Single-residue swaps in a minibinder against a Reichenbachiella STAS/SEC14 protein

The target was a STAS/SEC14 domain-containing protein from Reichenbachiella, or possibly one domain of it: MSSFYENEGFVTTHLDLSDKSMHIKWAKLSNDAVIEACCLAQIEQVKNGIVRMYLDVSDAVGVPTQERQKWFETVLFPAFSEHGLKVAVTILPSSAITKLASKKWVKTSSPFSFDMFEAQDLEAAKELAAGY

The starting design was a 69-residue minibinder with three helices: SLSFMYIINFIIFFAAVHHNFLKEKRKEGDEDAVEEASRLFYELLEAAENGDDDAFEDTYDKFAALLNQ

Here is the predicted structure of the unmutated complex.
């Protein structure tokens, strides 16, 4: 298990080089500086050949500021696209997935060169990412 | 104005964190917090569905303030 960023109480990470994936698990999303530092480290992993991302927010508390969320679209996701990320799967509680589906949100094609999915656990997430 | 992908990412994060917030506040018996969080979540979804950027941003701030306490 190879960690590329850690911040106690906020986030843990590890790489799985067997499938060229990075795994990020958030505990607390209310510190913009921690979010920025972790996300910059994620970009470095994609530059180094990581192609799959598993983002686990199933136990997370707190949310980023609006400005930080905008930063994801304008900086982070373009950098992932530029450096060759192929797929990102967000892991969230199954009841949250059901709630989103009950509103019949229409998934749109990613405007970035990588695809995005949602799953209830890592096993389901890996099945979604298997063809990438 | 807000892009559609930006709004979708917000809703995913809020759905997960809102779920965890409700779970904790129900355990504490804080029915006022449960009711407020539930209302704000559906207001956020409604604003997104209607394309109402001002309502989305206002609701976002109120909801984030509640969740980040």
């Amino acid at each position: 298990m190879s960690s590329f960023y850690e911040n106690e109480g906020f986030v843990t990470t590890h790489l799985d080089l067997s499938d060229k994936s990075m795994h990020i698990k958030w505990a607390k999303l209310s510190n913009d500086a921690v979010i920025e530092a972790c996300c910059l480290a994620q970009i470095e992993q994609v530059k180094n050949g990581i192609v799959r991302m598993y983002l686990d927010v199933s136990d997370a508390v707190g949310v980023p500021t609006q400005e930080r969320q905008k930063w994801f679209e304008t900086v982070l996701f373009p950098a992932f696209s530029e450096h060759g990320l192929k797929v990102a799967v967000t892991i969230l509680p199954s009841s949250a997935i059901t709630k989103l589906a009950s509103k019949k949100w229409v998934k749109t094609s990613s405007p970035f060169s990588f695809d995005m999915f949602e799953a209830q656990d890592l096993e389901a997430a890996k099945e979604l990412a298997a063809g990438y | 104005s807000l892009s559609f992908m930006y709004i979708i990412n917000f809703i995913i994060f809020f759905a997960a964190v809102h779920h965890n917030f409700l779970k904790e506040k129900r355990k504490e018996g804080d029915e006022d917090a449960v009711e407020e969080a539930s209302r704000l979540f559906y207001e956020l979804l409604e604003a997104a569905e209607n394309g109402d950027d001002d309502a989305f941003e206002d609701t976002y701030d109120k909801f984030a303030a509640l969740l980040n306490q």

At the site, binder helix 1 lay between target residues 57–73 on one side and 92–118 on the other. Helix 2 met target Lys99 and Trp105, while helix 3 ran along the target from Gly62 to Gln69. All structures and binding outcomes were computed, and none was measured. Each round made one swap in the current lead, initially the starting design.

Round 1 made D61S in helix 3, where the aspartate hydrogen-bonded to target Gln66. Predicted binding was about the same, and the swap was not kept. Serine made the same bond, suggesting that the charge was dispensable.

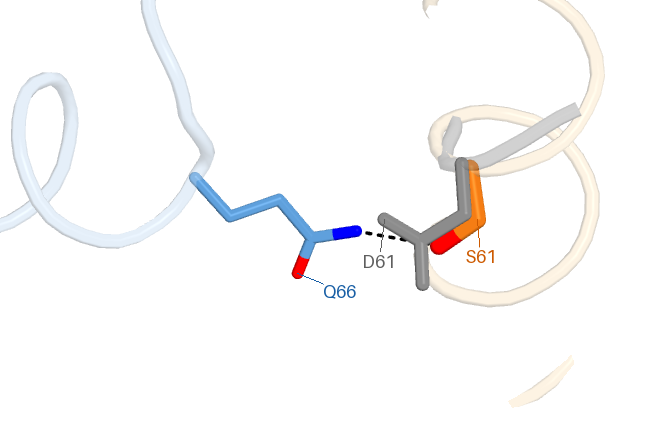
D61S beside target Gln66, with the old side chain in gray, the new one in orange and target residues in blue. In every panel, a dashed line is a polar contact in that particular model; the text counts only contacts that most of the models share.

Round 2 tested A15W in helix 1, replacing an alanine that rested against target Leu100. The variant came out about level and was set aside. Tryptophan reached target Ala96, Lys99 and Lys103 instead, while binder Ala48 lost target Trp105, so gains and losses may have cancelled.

################

Determine how many of the lines above include the word "made", then give that number and nothing else.

2